### [What you should do]
Every line from the line containing "R82N on the" through the final line of the data is to be printed exactly; no other line is to appear.

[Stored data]
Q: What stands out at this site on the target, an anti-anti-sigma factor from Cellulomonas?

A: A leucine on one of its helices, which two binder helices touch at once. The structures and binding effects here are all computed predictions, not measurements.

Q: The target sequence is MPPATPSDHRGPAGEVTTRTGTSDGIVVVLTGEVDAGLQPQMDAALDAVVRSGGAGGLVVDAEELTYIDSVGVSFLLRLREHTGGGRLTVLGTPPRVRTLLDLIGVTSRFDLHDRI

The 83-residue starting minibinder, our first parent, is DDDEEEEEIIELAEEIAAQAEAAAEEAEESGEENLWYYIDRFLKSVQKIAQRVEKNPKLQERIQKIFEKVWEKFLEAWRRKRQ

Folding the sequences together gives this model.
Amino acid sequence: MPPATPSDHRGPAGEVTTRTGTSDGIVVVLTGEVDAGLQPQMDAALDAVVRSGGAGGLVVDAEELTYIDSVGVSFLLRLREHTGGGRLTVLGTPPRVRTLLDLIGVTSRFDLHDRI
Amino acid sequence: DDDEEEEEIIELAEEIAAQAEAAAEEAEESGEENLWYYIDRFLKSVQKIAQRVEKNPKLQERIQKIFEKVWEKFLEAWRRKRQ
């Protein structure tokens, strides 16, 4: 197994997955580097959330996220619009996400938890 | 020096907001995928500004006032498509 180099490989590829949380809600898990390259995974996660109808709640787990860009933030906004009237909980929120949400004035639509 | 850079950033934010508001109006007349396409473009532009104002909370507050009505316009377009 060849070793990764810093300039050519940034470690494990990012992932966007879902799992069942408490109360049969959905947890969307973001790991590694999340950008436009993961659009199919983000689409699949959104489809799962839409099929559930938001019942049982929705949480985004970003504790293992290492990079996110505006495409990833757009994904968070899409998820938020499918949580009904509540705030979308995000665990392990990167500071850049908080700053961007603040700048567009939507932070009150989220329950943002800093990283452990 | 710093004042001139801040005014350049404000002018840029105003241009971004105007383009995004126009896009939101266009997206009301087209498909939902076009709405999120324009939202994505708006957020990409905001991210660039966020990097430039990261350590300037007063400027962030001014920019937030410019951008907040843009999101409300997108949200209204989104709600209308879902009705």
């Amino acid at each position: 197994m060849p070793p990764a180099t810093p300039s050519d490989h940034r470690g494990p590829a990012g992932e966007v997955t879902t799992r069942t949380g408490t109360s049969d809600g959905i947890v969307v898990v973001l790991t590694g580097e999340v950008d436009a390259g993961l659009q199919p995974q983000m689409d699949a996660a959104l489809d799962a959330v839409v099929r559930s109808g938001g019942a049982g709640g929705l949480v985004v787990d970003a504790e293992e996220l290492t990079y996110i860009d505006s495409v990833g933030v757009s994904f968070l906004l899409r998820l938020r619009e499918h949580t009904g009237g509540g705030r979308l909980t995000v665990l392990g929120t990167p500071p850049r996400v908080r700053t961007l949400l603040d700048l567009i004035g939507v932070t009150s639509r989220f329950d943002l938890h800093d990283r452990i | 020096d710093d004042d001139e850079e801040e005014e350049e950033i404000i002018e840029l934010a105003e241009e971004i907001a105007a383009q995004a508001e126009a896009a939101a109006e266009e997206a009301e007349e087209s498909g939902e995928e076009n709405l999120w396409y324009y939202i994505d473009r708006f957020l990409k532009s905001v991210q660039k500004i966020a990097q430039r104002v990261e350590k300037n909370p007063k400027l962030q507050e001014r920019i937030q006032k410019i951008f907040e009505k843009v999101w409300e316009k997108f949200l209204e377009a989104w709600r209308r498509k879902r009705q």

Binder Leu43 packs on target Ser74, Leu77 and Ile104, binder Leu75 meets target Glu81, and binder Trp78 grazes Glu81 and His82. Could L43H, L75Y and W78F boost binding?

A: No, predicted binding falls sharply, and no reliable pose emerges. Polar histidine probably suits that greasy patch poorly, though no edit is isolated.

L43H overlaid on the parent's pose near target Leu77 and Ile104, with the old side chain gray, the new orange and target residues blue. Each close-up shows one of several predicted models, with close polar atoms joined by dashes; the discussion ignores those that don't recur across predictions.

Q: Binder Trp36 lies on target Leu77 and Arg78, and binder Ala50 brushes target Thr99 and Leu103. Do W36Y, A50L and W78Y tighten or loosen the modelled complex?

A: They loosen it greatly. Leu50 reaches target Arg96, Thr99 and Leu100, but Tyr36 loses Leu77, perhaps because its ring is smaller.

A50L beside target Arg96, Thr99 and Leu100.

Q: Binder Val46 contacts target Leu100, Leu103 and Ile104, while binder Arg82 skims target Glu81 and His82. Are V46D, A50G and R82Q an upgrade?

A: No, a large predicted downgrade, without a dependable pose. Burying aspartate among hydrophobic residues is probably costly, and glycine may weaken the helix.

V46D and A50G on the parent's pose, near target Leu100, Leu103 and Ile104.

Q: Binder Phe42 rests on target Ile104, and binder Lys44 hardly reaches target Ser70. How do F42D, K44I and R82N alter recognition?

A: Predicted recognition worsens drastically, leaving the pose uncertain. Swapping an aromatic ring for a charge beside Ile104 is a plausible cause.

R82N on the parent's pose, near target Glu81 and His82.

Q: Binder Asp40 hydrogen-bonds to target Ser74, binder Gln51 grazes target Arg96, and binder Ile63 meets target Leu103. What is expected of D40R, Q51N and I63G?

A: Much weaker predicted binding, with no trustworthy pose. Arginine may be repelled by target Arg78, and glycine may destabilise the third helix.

### [Result of this task]
R82N on the parent's pose, near target Glu81 and His82.

Q: Binder Asp40 hydrogen-bonds to target Ser74, binder Gln51 grazes target Arg96, and binder Ile63 meets target Leu103. What is expected of D40R, Q51N and I63G?

A: Much weaker predicted binding, with no trustworthy pose. Arginine may be repelled by target Arg78, and glycine may destabilise the third helix.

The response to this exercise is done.